Radio in the United States
- Radio: MRN
- Booth announcers: Joe Moore, Jeff Striegle and Rusty Wallace
- Turn announcers: Dave Moody (1), Mike Bagley (2) and Kyle Rickey (3)

= 2016 Pennsylvania 400 =

The 2016 Pennsylvania 400 was a NASCAR Sprint Cup Series stock car race that was held on August 1, 2016, at Pocono Raceway in Long Pond, Pennsylvania. Having been delayed from July 31 due to rain, the race – the 21st race of the 2016 NASCAR Sprint Cup Series – was also shortened due to fog, with only 138 out of the scheduled 160 laps of the 2.5 mi speedway being completed.

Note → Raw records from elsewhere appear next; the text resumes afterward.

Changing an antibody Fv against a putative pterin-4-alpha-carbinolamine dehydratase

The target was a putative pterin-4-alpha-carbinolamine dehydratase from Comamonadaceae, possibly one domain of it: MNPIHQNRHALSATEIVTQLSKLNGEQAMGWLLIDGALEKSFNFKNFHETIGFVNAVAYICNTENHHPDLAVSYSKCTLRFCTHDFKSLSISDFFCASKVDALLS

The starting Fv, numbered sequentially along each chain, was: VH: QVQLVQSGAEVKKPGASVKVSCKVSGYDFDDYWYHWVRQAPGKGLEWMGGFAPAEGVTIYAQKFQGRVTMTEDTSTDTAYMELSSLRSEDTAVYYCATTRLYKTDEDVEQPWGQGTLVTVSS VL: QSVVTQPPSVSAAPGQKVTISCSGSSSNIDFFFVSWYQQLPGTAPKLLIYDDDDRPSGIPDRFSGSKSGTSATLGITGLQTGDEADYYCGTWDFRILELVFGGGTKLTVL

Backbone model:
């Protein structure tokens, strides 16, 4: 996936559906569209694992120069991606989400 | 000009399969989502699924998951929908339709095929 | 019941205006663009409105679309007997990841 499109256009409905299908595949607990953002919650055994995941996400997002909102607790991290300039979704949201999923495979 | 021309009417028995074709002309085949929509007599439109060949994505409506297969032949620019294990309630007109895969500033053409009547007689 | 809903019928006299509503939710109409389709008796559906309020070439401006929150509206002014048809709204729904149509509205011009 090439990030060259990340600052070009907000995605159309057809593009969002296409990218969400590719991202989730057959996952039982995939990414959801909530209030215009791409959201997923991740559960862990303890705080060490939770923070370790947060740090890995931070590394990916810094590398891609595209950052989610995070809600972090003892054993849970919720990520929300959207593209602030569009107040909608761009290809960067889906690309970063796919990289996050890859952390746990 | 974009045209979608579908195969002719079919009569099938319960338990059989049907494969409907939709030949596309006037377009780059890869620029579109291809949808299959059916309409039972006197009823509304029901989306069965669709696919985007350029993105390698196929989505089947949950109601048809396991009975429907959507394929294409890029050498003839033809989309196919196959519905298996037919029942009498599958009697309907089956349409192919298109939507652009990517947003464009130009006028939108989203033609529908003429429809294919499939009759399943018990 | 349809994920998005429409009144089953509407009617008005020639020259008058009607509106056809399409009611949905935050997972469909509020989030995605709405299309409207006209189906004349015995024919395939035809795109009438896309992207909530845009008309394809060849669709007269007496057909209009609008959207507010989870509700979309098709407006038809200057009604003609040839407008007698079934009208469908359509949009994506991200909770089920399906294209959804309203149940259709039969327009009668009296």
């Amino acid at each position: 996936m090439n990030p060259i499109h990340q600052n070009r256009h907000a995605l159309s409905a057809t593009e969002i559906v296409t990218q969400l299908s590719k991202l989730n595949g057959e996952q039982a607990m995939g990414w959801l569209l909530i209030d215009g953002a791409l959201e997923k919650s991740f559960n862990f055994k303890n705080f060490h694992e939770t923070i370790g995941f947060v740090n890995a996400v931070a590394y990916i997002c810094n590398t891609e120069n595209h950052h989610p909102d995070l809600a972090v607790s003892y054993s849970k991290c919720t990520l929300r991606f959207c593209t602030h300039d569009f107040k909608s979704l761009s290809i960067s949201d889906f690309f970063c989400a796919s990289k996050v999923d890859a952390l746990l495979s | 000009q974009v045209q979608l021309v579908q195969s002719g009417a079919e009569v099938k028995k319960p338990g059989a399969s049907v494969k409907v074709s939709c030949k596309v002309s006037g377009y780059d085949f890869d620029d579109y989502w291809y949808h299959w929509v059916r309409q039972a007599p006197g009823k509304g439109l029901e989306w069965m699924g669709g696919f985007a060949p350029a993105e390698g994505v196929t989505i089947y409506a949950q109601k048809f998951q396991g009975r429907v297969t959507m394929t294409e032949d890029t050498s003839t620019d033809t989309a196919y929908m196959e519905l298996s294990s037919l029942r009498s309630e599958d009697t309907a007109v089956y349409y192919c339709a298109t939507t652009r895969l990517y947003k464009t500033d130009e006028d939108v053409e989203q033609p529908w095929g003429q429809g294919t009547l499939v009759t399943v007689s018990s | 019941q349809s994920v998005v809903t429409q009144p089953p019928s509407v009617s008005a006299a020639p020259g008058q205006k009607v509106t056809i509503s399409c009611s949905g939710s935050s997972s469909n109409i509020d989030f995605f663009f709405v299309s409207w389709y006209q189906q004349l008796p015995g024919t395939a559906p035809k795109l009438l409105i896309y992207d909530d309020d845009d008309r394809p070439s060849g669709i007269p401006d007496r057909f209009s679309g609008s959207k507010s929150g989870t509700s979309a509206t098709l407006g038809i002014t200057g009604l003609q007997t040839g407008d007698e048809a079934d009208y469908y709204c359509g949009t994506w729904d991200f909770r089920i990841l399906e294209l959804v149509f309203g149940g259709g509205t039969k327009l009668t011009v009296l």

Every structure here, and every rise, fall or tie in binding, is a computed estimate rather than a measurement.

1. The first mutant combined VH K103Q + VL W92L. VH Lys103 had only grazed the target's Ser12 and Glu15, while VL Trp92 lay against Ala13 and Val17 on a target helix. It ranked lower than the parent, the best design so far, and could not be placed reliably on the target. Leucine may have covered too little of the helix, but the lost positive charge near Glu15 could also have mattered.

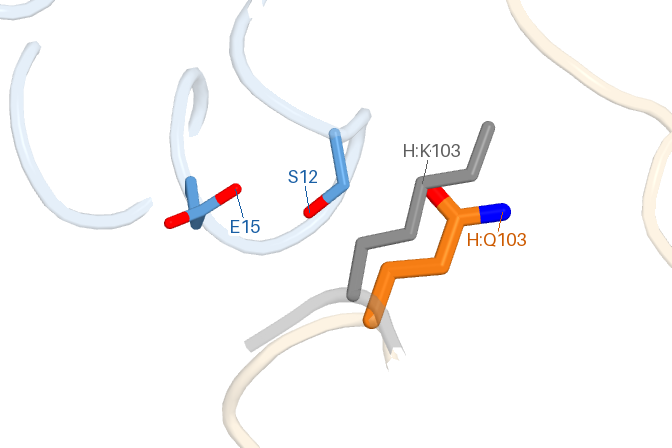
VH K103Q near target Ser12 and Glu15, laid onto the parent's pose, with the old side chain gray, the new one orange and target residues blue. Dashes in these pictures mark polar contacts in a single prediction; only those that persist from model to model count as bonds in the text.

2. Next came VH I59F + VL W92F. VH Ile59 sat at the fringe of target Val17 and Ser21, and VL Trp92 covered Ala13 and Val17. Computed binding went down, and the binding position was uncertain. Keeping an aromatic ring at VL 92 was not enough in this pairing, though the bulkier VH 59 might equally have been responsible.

At the race's early conclusion, rookie Chris Buescher took his first Cup Series victory and the first win for Front Row Motorsports since 2013. The race had 19 lead changes among different drivers, 7 cautions for 31 laps, and a red flag period.

== Entry list ==
The preliminary entry list for the race included 41 cars and was released on July 25, 2016 at 2:55 p.m. Eastern time.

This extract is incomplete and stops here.